I've previously posted on delegation and needing clarity on your goals before rushing into pushing your work to other team members.
Here's a follow on tip for partners and practice managers with responsibility for ensuring effective utilisation rates across the team more broadly.
You need to set expectations around effective delegation when the team is quiet, not when it's busy - what tasks do you expect seniors, juniors, paralegals and PAs to perform?
When people are busy, they tend to double down under the stress - doing more, and lacking the headspace to step back and try something new.
"It's quicker if I do it myself"
This is the wrong (worst?) time to try and enact behavioural change.
Conversely, you may see a different dynamic play out when teams are quiet - the billable work will remain stuck at more senior levels with over-utilised Senior Associates hoarding work with juniors twiddling their thumbs (relatively speaking!)
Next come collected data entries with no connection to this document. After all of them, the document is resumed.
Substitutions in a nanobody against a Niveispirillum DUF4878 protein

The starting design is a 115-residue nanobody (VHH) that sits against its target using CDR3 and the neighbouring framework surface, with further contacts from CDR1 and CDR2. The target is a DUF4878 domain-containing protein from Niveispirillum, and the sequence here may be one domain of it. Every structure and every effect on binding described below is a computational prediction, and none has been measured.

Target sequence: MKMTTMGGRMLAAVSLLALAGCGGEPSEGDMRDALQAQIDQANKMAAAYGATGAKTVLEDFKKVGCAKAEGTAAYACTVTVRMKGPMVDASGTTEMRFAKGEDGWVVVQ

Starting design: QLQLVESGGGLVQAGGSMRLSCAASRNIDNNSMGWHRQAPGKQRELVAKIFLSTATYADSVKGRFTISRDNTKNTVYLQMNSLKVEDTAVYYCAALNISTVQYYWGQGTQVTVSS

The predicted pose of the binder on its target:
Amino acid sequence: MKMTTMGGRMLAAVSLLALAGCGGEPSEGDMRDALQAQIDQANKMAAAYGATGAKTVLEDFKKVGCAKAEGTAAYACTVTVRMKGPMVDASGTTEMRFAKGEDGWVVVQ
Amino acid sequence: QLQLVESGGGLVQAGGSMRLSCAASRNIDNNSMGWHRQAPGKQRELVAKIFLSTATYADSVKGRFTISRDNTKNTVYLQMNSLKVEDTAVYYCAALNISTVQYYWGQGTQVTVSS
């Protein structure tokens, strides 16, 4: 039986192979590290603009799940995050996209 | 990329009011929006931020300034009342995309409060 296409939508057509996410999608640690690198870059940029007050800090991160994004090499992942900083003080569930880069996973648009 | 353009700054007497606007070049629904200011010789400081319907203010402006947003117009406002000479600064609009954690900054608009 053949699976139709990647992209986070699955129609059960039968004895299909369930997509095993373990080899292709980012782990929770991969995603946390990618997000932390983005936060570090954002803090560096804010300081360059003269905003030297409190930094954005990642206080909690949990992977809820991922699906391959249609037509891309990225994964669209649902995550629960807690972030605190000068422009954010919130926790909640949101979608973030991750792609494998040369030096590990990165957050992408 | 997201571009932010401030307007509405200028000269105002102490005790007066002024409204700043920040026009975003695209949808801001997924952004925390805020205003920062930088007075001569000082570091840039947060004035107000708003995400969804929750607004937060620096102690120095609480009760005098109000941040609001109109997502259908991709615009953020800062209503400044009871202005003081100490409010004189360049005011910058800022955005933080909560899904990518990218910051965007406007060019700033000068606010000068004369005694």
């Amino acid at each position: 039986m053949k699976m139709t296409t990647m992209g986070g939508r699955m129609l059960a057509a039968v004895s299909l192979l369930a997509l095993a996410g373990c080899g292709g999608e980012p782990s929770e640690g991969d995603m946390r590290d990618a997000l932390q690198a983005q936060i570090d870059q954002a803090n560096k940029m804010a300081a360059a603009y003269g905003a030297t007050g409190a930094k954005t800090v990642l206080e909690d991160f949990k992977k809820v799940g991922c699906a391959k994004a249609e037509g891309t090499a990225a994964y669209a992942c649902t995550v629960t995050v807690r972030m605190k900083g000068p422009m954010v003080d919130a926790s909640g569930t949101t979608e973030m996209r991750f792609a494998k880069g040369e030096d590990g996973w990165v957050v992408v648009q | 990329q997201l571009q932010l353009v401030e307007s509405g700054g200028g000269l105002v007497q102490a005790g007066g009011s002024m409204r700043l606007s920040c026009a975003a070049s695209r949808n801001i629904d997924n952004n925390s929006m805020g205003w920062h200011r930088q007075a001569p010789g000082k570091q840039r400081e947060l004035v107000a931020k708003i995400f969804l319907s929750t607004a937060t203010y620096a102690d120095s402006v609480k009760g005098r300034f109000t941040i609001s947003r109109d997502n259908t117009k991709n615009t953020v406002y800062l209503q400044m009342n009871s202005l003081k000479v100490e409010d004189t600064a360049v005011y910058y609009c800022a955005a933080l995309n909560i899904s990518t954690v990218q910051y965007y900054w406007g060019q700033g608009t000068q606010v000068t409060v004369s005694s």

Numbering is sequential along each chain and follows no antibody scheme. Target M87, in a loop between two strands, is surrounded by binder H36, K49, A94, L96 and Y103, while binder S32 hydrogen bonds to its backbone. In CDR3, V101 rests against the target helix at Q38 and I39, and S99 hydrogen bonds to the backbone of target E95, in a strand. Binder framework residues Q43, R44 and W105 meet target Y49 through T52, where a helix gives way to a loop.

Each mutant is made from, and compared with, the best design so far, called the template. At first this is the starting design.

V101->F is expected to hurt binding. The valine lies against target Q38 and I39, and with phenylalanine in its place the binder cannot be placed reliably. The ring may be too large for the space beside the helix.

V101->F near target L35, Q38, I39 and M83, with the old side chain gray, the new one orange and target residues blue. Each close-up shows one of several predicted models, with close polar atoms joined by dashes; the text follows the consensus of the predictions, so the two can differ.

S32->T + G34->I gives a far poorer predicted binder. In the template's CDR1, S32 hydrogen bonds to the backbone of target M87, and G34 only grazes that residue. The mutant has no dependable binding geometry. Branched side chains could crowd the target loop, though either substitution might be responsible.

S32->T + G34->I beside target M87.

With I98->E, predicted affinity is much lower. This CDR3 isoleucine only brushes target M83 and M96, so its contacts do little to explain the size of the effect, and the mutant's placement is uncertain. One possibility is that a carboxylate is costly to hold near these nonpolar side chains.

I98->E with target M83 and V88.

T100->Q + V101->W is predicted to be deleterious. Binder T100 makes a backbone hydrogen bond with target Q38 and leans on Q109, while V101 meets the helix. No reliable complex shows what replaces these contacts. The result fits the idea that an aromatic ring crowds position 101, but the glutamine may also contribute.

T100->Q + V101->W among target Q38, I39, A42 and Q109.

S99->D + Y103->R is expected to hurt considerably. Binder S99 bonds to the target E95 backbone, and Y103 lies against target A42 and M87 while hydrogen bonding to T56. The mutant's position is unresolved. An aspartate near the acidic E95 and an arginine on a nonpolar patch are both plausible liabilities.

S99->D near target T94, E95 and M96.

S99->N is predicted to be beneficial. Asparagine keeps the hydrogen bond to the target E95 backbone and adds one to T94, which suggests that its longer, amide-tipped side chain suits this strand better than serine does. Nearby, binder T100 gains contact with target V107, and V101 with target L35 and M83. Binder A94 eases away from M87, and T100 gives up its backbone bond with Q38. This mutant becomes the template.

This sows the seeds for bottlenecks for clients and potential burnout for your fee earners.
The seniors don't practice delegation when they have the headspace to do so, and the juniors don't learn how to pick up the tasks.
When the upswing in work comes, the seniors double down doing the work themselves and the juniors get scraps from the table, or drop the ball through lack of practice.
But in this quieter time is your opportunity to reset expectations around delegation and team roles.
If you're managing these dynamics within your practice group, you need to be clear with those more senior fee earners as to what they should be doing, if not billable work.
If your seniors are shooting for a hefty billable hours bonus this year, and there aren't enough hours going round for all to achieve this, then you don't have a team working together, you have a group of individuals competing with one another.
The goals and incentives drive the behaviour - these are better set up front when the team is quiet, not when the team is busy.